BTM sebagai sebuah Amal Usaha Muhammadiyah (AUM) disektor keuangan mikro berbasis koperasi syariah selama ini   sudah mampu memberikan kontribusi terhadap perekonomian nasional, hal ini dibuktikan dengan hadirnya BTM-BTM di 4 provinsi yang maju dengan pesat, yakni Jawa Tengah, Jawa Timur, Banten dan Lampung.

Hadirnya BTM tersebut telah memacu lahirnya semangat kewirausahaan di lingkungan Muhammadiyah dalam menumbuhkan sektor riil. Hadirnya BTM, merupakan strategi Muhammadiyah secara ekonomi, dalam menghambat capital outflow  di daerah, karena BTM didirikan di tiap-tiap kantong-kantong ekonomi Muhammadiyah di  daerah.

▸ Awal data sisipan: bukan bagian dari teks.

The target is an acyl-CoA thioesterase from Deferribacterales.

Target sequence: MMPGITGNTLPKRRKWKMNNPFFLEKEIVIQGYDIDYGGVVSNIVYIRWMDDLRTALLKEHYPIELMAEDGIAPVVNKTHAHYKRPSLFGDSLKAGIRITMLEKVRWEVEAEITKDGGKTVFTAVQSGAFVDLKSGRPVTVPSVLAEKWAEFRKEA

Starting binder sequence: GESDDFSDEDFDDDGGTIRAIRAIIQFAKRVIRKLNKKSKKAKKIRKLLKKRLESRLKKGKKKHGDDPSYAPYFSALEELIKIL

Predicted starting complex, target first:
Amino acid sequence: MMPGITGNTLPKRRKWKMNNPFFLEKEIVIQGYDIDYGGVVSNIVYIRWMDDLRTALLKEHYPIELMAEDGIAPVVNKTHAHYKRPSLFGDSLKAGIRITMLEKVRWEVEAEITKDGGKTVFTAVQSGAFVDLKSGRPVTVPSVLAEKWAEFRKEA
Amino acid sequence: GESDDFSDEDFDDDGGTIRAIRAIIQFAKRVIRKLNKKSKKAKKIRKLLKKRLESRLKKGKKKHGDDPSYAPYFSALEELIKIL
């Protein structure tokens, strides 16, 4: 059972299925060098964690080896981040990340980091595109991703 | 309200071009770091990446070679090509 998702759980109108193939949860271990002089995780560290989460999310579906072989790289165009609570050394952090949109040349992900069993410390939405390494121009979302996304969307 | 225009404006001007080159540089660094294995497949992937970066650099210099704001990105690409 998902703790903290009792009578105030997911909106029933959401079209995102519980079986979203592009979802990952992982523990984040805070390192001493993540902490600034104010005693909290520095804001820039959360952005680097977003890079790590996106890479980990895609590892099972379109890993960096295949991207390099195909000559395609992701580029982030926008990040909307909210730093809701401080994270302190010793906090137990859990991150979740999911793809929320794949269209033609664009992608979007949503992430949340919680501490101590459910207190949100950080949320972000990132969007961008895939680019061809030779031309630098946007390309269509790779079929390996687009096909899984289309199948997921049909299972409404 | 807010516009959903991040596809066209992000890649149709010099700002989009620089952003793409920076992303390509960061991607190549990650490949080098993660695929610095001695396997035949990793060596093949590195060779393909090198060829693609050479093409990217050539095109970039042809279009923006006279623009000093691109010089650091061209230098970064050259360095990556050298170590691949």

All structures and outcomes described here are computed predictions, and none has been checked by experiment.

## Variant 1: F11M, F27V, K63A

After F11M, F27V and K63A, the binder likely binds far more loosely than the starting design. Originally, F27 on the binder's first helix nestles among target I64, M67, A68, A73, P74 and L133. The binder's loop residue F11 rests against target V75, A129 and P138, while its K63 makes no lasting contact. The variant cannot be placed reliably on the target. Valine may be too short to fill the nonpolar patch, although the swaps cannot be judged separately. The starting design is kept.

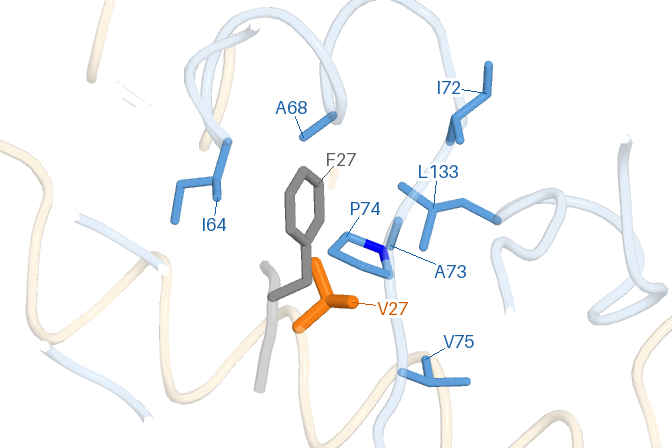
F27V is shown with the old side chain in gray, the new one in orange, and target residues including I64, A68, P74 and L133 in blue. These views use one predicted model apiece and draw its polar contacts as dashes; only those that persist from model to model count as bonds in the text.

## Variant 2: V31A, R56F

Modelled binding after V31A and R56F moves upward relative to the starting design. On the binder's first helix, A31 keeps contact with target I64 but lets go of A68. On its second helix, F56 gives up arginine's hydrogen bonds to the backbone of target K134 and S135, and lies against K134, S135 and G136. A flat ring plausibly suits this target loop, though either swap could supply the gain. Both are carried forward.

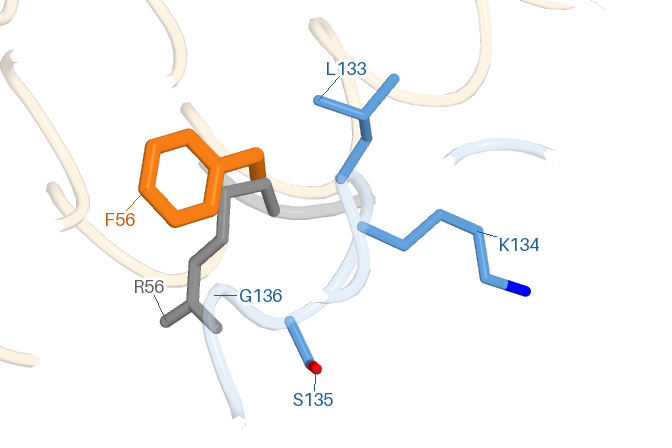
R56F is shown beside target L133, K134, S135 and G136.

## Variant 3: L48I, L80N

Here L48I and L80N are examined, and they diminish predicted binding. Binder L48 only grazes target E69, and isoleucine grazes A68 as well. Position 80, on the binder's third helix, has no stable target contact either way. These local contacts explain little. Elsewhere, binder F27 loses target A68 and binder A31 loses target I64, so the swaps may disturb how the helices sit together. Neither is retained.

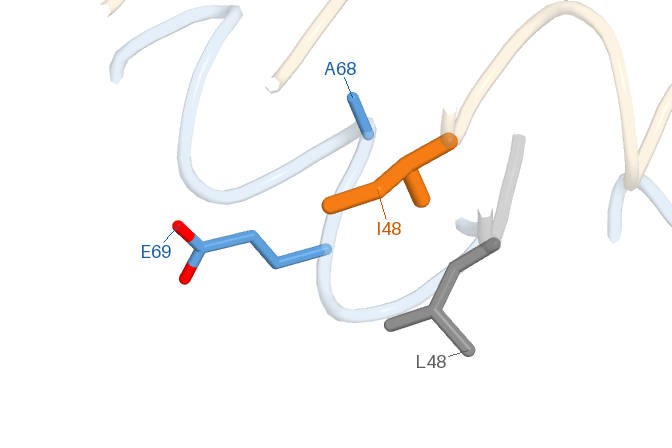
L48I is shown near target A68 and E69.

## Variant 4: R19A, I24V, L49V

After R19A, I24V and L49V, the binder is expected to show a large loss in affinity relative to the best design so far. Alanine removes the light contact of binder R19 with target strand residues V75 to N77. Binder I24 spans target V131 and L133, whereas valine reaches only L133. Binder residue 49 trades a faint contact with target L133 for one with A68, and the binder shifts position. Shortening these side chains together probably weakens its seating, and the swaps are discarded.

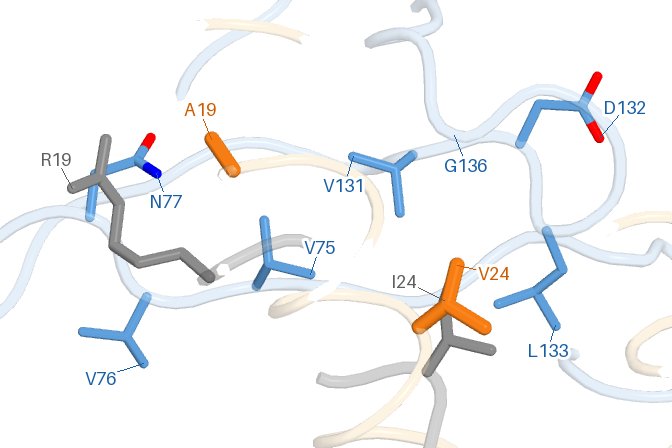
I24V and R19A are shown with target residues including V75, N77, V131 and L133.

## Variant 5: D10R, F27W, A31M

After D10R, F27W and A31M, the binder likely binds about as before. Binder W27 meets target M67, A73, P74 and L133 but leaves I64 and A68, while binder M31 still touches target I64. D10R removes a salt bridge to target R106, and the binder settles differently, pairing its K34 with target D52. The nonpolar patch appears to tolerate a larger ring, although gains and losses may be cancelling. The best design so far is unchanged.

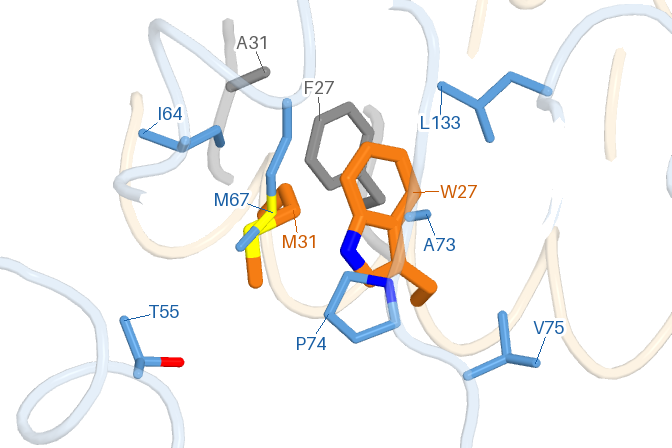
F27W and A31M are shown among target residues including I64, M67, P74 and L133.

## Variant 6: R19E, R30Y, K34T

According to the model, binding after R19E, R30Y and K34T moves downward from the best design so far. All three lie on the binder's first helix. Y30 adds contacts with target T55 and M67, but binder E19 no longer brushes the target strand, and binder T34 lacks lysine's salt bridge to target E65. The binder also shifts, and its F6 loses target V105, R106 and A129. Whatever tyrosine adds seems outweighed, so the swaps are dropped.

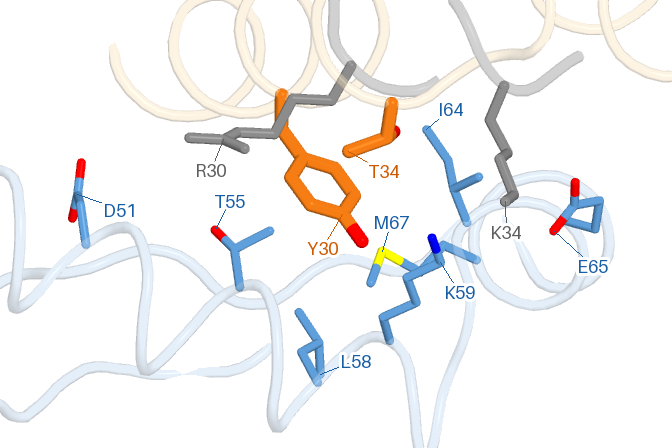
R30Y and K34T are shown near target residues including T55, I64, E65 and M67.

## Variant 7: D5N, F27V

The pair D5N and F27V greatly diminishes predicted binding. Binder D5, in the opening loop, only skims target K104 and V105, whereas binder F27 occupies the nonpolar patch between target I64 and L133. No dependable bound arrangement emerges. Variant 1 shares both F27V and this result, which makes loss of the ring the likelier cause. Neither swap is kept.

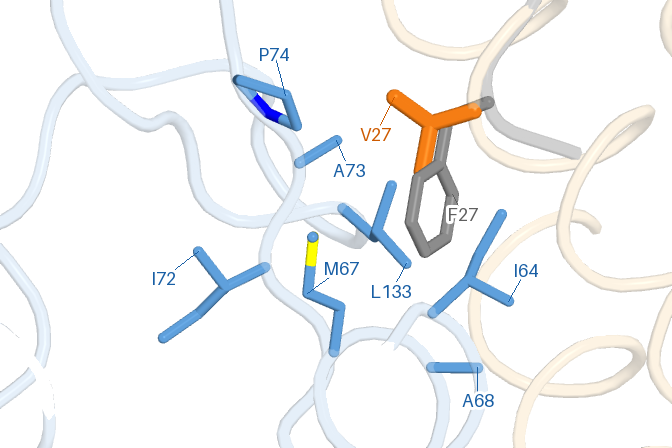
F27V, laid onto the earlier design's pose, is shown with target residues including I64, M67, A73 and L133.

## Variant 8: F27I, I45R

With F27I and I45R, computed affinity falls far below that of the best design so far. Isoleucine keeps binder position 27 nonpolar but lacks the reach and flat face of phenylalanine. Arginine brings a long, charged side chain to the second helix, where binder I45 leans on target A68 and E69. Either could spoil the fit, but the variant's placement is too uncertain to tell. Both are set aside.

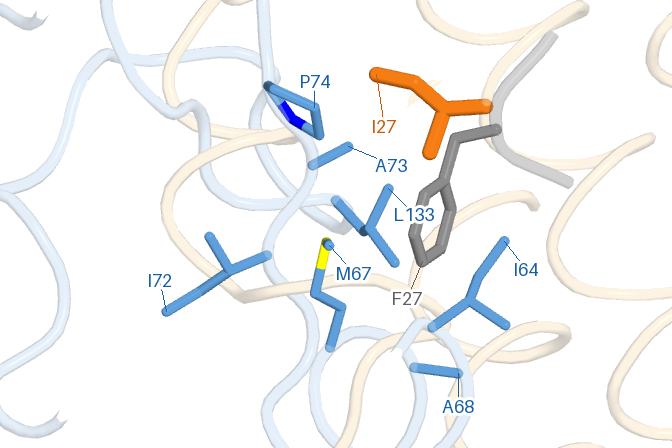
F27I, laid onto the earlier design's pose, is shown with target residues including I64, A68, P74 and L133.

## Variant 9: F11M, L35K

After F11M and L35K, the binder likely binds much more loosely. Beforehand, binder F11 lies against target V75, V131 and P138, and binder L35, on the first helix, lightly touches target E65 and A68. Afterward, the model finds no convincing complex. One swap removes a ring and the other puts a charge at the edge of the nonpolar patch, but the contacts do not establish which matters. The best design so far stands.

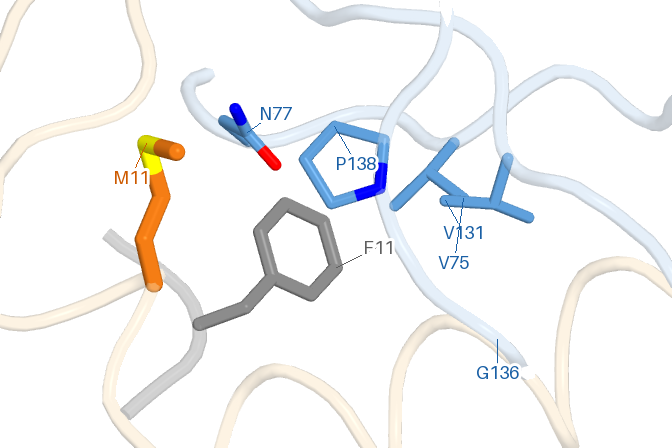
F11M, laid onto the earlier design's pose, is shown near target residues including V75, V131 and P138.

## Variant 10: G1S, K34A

Maka dengan adanya UU LKM, mampukah akselerasi BTM-BTM yang ada selama ini semakin cepat tumbuh dan berkembang.

Karena kita tahu, lanjut Agus Yuliawan, Muhammadiyah dalam Muktamar ke – 47 di Makassar telah mencanangkan ekonomi sebagai pilar ketiga Muhammadiyah  dan begitu juga Majelis Ekonomi dan Kewirausahaan PP Muhammadiyah telah membuat blue print gerakan ekonomi Muhamadiyah.

“Ini artinya,  posisi BTM sangat setrategis dalam mendorong, sekaligus dalam akselerasi menumbuh kembangkan pemberdayaan ekonomi umat, selain peran Jaringan Saudagar Muhammadiyah (JSM) yang kini telah bergerak secara makro bisnis,”paparnya.